BEGIN Source data

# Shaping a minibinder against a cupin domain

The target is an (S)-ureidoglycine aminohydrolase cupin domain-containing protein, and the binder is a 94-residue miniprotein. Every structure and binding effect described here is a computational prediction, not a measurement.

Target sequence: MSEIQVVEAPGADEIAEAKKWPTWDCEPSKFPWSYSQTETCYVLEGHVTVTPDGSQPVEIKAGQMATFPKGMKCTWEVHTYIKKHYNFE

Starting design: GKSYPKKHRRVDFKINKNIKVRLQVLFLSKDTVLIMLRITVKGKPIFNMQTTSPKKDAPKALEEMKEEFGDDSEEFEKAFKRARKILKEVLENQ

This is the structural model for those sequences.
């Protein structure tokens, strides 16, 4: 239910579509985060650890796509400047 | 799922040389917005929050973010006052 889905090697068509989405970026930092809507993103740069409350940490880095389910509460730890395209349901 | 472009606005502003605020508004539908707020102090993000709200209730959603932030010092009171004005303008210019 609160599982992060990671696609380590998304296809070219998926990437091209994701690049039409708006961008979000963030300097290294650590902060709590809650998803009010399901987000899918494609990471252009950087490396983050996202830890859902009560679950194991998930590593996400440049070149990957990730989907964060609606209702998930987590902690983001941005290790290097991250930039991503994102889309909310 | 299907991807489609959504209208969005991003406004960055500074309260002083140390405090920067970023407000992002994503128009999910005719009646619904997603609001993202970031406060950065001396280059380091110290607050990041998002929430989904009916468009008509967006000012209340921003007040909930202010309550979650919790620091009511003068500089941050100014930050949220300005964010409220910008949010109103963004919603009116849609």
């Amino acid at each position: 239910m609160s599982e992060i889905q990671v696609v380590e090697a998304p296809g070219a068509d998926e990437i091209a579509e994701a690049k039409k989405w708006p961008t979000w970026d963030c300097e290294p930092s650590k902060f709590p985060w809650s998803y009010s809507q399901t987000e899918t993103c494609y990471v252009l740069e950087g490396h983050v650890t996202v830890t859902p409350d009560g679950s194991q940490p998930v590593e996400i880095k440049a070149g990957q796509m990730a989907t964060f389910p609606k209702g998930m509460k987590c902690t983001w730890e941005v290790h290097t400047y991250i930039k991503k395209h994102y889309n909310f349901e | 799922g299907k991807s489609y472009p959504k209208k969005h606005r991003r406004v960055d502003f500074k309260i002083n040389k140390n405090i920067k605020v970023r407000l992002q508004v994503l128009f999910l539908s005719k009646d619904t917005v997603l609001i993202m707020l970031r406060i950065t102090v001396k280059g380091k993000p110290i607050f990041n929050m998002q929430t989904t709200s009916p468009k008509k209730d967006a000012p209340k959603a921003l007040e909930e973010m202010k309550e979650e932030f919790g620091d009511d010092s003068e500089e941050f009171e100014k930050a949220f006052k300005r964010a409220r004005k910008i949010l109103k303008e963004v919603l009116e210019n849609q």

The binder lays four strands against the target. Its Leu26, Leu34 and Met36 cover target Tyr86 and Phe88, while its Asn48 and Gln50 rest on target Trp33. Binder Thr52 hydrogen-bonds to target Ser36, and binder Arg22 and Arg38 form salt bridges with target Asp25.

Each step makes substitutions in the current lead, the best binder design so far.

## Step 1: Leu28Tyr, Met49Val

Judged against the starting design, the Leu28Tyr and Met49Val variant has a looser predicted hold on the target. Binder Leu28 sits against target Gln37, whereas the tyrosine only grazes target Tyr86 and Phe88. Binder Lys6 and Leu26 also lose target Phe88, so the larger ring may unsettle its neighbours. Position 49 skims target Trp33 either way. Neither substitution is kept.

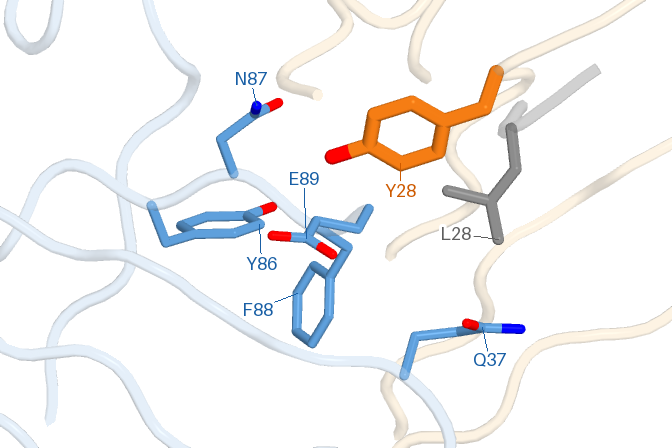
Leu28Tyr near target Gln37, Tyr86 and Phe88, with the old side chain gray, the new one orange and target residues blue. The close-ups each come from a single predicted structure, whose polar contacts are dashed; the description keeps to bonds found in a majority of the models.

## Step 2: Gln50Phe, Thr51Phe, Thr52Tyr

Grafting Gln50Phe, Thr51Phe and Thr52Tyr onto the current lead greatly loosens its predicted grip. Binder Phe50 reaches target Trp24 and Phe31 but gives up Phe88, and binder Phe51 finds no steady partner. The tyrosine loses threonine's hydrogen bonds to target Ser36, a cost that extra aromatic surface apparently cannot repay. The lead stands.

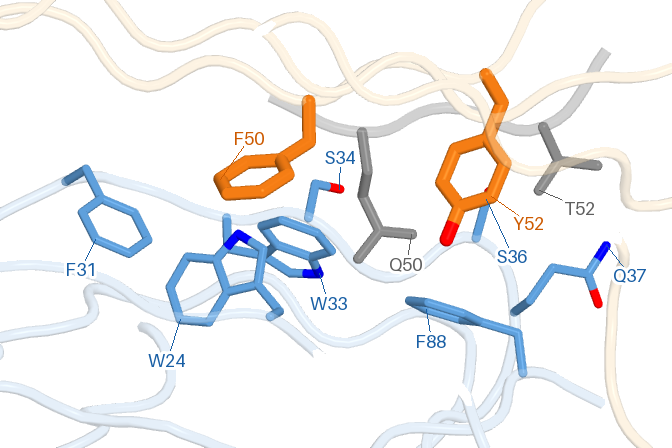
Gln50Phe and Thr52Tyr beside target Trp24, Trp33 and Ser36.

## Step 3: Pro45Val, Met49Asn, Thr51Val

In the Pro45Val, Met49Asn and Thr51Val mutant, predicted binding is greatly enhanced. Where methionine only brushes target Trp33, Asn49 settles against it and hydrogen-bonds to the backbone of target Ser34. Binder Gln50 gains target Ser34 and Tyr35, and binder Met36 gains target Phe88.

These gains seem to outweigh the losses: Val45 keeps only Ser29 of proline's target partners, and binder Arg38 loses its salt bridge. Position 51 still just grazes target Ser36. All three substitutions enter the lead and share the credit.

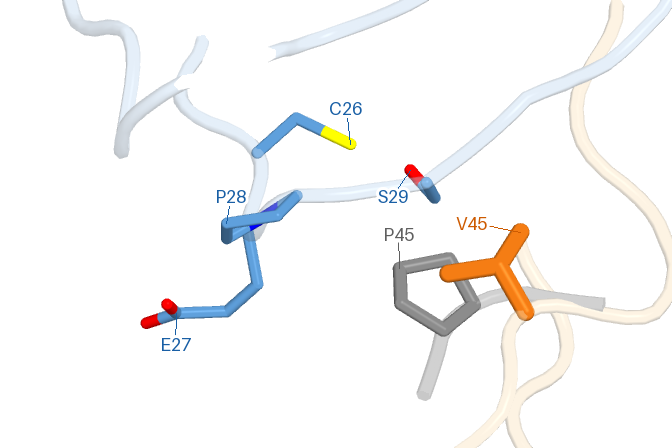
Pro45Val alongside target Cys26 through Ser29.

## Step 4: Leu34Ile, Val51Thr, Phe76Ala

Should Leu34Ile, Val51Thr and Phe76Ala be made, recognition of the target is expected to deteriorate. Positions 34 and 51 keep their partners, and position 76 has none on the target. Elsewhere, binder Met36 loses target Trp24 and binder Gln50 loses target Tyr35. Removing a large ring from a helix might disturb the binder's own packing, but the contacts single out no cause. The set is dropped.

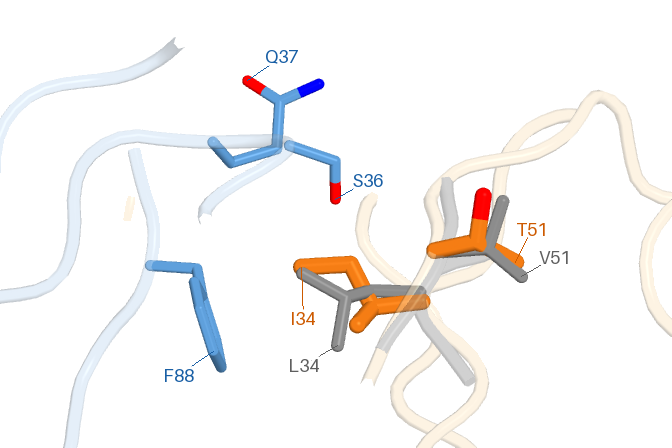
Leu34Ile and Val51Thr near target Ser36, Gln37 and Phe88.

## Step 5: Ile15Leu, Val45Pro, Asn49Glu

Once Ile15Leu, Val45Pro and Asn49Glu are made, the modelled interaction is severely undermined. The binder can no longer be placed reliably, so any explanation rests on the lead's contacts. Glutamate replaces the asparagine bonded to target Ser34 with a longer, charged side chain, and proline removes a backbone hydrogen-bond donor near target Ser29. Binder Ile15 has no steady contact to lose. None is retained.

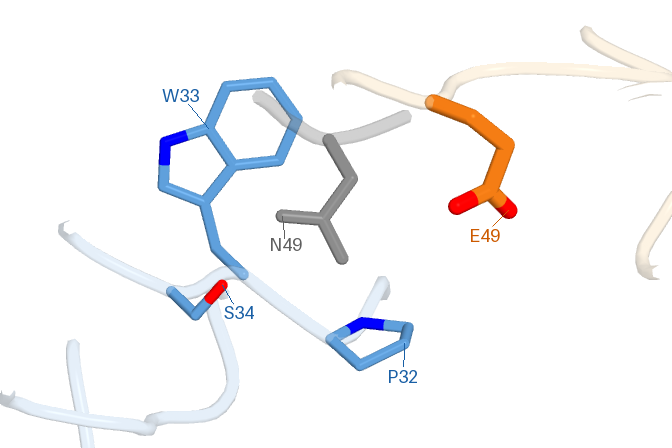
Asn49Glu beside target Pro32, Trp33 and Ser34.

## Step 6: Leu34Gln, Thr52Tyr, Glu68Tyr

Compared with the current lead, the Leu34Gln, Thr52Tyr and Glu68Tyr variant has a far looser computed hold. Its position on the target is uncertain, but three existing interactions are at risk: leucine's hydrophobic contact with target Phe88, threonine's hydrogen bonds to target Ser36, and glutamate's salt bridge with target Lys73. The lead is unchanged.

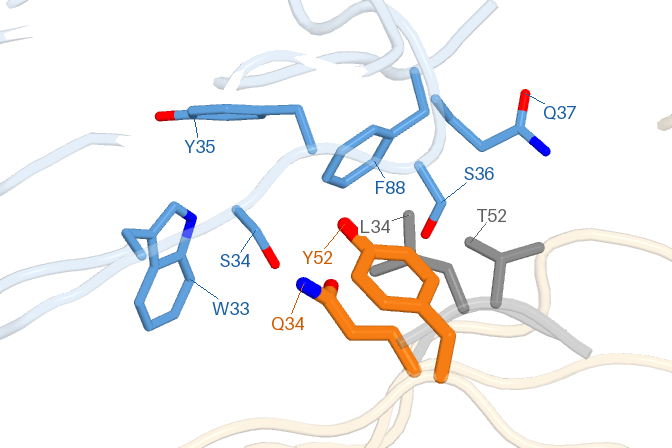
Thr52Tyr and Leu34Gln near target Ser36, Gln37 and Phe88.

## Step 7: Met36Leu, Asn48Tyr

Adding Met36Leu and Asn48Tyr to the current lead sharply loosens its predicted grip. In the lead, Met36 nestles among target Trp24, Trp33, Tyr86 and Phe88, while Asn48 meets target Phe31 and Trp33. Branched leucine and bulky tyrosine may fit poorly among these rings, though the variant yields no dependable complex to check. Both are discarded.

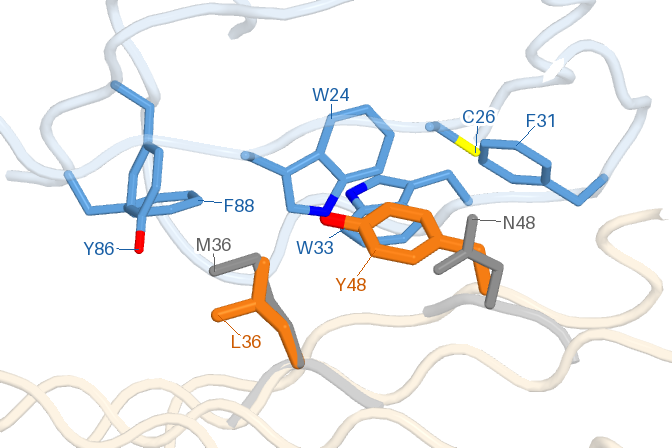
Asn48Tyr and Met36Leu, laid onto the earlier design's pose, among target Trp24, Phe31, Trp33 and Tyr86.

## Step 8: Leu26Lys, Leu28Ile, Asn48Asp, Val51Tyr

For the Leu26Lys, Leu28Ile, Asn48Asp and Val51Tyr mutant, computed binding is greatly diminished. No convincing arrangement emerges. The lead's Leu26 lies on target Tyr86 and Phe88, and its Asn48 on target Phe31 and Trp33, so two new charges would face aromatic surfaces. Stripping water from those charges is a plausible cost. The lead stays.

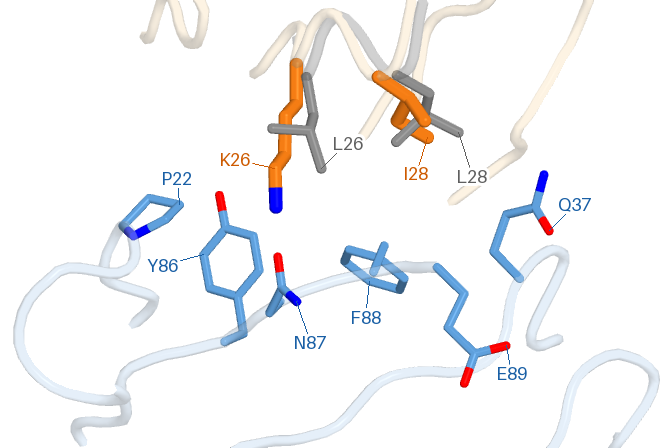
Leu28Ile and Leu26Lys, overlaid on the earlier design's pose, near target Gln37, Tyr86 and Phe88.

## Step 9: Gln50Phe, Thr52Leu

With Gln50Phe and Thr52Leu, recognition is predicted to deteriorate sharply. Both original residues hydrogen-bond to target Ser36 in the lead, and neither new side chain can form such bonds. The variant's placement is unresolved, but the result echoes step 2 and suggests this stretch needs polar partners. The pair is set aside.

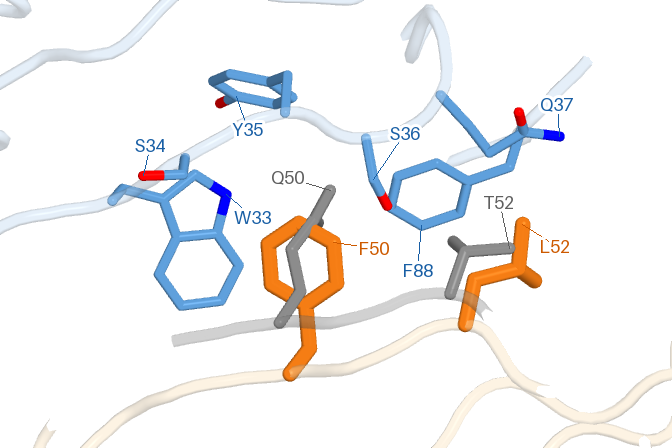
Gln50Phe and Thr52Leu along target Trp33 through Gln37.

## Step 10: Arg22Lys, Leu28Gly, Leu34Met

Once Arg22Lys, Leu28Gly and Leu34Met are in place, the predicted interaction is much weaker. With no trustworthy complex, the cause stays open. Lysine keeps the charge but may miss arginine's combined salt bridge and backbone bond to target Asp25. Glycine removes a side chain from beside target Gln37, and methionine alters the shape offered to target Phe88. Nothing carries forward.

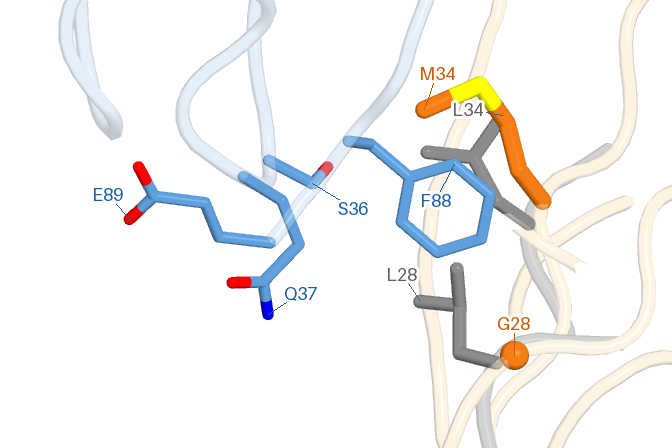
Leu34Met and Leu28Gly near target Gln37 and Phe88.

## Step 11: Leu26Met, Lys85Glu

END Source data

Exercise directions »
Gather every line from the entries above where the word "leucine" appears, and copy them.

Solution below »
Compared with the current lead, the Leu34Gln, Thr52Tyr and Glu68Tyr variant has a far looser computed hold. Its position on the target is uncertain, but three existing interactions are at risk: leucine's hydrophobic contact with target Phe88, threonine's hydrogen bonds to target Ser36, and glutamate's salt bridge with target Lys73. The lead is unchanged.
Adding Met36Leu and Asn48Tyr to the current lead sharply loosens its predicted grip. In the lead, Met36 nestles among target Trp24, Trp33, Tyr86 and Phe88, while Asn48 meets target Phe31 and Trp33. Branched leucine and bulky tyrosine may fit poorly among these rings, though the variant yields no dependable complex to check. Both are discarded.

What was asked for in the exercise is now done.